Andrew Staples et Gun-Brit Barkmin - Salomé (© Aline Paley)
Au fur et à mesure que l'opéra se déploie, le jeune ténor Andrew Staples fait entendre sa voix en Narraboth, avec pour page d'Hérodias la mezzo-soprano Idunnu Münch. Staples a une belle voix de ténor et transmet sa vitalité au jeune Narraboth. Münch dépeint un page d'une auguste stature et d'une agréable voix ronde. À l'âge de 23 ans, elle est déjà une interprète assurée et, comme son collègue, a encore du temps pour élargir sa voix aux dimensions d'une grande salle.
Idunnu Münch - Salomé (© Aline Paley)
Les rôles des premier et second soldats et plus tard les premier et second Nazaréens sont interprétés par Julien van Mellaerts et Pawel Konik. Les deux jeunes artistes assument leurs personnages avec des performances de qualité. Le rôle de van Mellaerts lui offre l'occasion de monter davantage d'expressions et de couleurs.

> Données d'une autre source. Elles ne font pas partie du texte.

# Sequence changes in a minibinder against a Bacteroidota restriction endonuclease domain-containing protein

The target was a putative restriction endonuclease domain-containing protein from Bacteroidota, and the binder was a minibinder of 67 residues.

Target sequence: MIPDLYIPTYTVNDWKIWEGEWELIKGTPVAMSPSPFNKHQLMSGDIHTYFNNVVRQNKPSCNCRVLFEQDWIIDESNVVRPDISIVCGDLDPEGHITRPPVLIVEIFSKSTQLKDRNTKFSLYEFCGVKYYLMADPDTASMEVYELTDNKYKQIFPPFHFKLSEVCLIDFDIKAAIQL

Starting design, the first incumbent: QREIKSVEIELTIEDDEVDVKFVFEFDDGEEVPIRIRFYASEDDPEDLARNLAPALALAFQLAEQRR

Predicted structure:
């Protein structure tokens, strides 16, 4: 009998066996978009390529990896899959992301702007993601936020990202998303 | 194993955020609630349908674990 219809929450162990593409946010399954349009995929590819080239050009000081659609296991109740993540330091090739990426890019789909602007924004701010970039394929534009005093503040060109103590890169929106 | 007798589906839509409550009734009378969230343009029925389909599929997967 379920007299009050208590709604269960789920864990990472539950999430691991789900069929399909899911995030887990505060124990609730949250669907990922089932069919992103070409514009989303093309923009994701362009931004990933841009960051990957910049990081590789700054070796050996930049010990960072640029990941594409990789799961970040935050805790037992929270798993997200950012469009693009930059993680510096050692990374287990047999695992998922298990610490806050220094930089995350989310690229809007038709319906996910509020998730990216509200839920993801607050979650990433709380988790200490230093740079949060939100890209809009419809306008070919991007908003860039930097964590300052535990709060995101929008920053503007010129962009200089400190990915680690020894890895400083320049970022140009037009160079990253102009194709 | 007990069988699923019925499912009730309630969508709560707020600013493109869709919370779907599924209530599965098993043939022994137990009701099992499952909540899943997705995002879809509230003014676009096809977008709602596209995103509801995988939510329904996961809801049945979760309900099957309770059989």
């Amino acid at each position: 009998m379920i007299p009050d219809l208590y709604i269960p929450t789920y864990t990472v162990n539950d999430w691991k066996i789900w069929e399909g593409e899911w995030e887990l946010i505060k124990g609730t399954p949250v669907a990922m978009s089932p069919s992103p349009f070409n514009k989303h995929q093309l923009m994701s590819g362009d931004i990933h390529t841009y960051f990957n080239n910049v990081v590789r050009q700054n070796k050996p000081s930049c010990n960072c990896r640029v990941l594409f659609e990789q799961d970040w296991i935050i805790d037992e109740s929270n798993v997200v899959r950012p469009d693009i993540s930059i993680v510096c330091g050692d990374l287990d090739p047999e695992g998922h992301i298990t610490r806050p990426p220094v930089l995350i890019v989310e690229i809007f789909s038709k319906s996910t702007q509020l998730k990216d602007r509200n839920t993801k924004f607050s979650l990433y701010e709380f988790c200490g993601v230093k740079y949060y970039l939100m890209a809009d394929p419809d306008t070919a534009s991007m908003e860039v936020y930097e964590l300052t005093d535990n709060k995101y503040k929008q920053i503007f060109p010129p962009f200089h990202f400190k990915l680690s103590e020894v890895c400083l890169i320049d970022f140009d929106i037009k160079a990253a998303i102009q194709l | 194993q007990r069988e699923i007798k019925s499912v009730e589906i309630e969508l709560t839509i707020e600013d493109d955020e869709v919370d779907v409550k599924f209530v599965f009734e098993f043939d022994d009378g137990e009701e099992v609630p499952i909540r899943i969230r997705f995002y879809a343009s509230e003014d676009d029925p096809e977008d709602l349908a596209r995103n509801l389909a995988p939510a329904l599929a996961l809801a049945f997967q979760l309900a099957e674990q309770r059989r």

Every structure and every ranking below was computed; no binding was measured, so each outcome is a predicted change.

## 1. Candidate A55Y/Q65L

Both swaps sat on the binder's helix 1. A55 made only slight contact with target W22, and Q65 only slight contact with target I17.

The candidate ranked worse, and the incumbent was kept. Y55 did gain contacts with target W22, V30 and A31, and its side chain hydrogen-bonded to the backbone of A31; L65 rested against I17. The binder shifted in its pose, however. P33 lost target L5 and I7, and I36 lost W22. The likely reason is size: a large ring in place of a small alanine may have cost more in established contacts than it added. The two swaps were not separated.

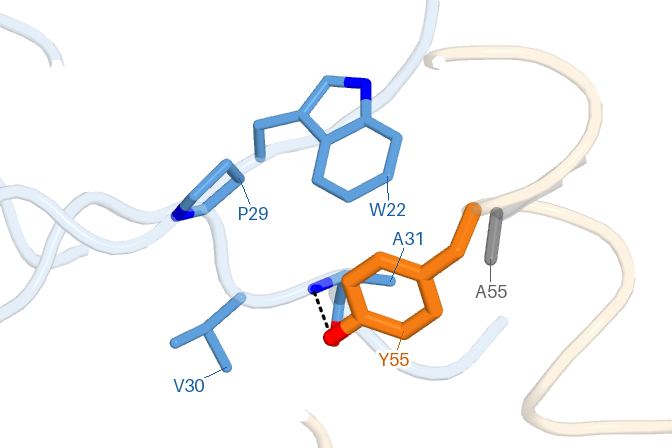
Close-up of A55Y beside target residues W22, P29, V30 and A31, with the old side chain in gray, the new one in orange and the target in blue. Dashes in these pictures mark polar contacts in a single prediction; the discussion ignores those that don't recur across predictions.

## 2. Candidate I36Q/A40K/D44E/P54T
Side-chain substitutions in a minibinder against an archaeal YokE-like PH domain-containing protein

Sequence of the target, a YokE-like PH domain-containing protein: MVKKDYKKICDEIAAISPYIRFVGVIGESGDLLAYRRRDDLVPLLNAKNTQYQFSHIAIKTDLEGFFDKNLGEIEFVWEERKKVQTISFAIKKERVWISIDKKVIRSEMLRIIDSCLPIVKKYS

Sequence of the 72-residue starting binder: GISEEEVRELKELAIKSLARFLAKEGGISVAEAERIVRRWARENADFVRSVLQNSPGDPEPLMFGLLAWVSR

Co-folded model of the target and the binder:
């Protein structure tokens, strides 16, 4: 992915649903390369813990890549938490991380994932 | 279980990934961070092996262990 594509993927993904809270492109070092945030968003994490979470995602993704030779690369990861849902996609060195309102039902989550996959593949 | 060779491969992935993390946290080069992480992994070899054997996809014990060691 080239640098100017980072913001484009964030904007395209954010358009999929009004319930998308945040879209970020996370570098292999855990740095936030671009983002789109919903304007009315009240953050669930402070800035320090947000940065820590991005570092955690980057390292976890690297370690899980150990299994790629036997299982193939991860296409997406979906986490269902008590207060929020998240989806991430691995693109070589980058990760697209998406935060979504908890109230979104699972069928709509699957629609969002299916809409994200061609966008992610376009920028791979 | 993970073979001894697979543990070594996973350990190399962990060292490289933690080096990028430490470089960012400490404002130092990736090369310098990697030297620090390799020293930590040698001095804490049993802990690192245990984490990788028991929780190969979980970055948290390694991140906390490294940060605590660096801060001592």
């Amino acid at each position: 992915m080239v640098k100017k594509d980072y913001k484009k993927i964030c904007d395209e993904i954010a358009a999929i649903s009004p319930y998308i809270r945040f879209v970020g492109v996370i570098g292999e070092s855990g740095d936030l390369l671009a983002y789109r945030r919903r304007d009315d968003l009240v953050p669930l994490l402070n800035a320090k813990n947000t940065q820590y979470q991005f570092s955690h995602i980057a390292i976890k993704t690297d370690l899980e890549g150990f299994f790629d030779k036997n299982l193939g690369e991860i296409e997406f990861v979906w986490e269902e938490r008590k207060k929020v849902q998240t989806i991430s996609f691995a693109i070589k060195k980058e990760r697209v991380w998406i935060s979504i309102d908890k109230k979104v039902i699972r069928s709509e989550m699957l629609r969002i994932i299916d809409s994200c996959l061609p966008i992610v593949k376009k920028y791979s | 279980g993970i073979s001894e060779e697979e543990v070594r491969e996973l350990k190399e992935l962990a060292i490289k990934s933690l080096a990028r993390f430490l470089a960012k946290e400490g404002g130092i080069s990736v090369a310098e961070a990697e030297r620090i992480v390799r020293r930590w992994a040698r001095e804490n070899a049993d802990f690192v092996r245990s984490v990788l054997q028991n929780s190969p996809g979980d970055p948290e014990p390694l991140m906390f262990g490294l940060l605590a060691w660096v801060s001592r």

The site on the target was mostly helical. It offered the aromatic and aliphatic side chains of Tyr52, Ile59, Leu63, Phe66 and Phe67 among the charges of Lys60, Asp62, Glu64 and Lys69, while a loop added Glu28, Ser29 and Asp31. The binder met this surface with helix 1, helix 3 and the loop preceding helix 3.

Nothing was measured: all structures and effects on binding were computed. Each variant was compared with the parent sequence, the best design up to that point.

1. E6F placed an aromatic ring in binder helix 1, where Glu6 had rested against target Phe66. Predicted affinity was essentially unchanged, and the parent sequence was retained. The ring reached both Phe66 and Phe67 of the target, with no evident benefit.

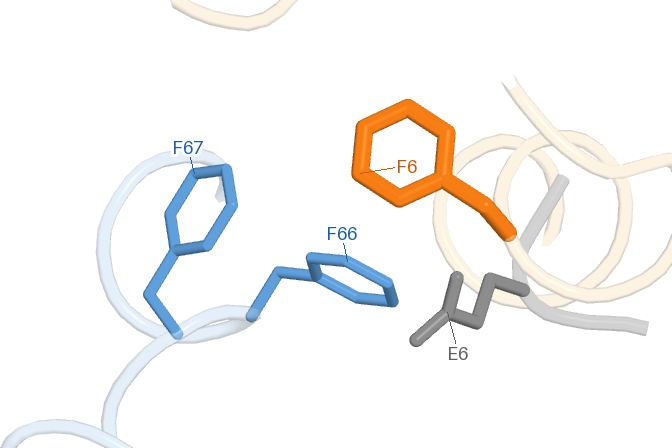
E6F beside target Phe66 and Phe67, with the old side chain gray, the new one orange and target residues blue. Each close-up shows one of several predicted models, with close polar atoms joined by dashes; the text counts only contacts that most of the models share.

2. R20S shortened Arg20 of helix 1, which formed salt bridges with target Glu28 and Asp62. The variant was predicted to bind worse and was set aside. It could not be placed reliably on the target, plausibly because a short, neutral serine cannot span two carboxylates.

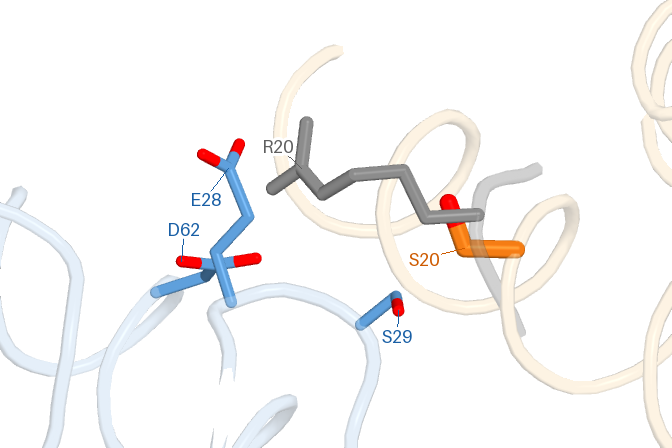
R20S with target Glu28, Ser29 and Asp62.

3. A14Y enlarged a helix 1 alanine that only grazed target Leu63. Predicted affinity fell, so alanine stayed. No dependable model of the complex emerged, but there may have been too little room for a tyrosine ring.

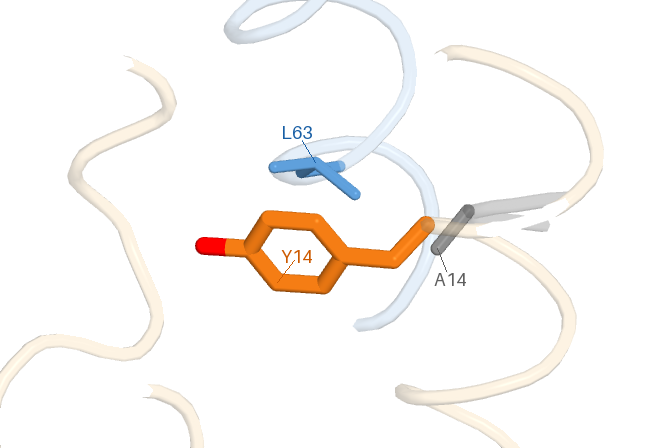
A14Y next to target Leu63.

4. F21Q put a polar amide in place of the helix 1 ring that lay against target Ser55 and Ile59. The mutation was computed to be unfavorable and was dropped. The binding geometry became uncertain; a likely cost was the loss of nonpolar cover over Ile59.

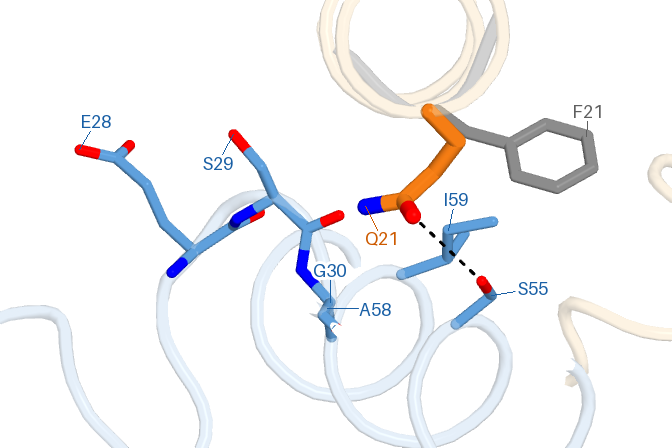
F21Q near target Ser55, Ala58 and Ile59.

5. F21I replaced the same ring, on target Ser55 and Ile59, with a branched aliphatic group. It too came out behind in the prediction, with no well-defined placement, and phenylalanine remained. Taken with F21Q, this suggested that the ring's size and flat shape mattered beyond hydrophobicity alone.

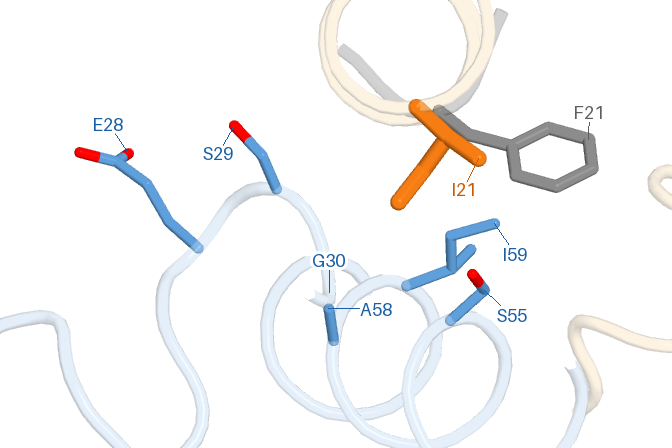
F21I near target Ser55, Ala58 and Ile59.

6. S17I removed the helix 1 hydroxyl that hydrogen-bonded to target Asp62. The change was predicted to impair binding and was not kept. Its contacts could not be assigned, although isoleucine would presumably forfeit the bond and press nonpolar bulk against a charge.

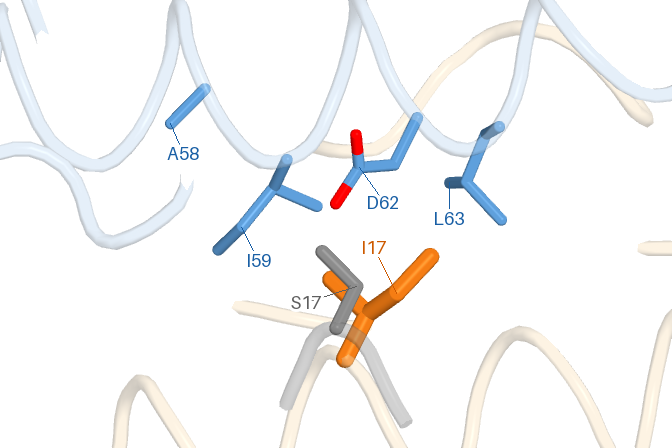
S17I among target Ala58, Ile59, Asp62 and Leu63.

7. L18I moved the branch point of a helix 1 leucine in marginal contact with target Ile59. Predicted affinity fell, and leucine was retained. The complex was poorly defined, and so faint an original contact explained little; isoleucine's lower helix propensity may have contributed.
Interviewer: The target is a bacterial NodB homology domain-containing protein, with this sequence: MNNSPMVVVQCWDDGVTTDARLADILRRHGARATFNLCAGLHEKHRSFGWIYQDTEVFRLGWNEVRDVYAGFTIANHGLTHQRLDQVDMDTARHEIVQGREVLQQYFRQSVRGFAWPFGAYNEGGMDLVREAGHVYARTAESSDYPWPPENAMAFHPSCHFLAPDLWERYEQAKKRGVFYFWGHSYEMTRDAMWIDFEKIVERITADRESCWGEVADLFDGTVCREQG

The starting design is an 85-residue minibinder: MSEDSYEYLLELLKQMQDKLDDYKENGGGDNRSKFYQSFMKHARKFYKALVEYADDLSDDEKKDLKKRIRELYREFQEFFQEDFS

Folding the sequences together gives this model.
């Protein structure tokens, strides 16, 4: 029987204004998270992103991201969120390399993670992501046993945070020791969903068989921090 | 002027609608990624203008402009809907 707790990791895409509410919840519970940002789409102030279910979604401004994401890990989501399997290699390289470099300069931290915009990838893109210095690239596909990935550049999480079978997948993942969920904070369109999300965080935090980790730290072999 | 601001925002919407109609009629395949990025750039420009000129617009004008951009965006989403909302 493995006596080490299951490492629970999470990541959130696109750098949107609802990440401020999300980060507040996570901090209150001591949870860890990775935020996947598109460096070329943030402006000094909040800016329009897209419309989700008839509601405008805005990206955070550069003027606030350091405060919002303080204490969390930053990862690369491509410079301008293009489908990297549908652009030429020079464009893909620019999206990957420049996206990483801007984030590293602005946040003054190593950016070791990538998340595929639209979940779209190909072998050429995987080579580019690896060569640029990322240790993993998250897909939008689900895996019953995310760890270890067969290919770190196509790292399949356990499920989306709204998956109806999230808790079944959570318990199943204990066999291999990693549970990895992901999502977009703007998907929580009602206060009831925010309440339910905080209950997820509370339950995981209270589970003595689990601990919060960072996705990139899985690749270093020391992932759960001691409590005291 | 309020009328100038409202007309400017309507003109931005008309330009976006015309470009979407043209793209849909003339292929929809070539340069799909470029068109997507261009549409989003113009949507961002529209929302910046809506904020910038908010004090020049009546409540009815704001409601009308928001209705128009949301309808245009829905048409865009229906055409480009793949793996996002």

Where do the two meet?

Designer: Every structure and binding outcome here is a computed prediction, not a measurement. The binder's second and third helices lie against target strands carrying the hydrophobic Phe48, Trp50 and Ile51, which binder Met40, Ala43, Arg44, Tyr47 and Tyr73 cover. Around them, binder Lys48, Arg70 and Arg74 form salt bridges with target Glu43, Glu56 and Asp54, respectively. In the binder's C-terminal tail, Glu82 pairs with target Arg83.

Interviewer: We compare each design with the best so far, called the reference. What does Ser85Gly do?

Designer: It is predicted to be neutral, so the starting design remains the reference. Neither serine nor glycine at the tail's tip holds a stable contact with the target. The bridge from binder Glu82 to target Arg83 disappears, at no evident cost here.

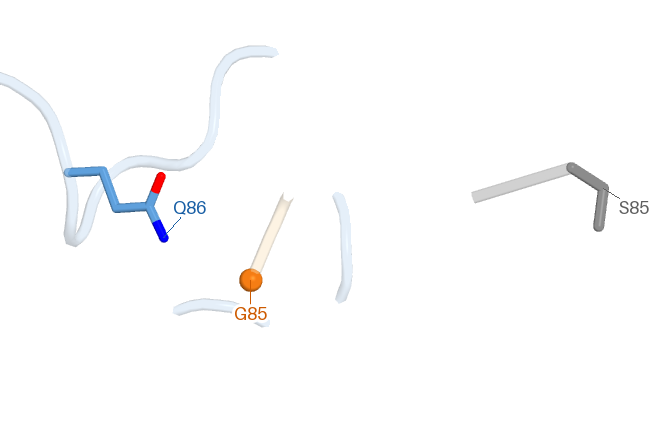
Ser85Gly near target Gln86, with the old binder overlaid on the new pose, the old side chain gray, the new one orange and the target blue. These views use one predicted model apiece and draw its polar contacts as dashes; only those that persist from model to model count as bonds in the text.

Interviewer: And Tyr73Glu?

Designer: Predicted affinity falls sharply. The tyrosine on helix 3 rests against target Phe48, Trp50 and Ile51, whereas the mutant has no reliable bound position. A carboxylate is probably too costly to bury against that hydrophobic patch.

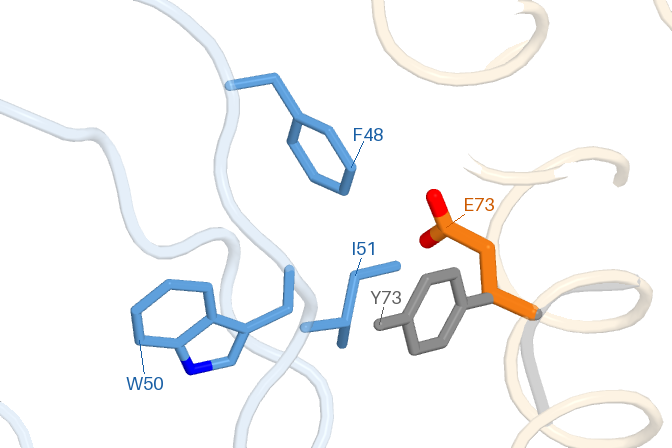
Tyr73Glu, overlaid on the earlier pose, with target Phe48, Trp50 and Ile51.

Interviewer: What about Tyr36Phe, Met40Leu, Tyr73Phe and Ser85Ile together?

La voix d'Egils Silins en Jochanaan se fait d'abord entendre hors-scène, comme de coutume dans une version mise en scène de l'opéra. Sa voix est de classe mondiale, un vrai "Helden-Baryton" (héroïque), vaste et riche avec l'impact immédiat d'un timbre de commandement. Son chant est frais et vibrant tout au long de sa performance.
Egils Silins - Salomé de Strauss à Verbier (© Aline Paley)
La Salomé de Gun-Brit Barkmin s'incarne dès le moment où elle pose un pied sur scène, avec une allure presque féline, dans une longue robe noire et ses brillants reflets argentés. Elle ressemble à une star de cinéma muet de la période de Strauss, magnifiant son jeu par des yeux expressifs. La voix n'est pas celle d'une véritable soprano dramatique, mais les intentions dramatiques sont toutes présentes. Son interprétation dans cette version de concert donne diablement envie de la voir tenir le rôle dans une version scénique, avec sa danse des sept voiles.
Gun-Brit Barkmin - Salomé de Strauss (© Aline Paley)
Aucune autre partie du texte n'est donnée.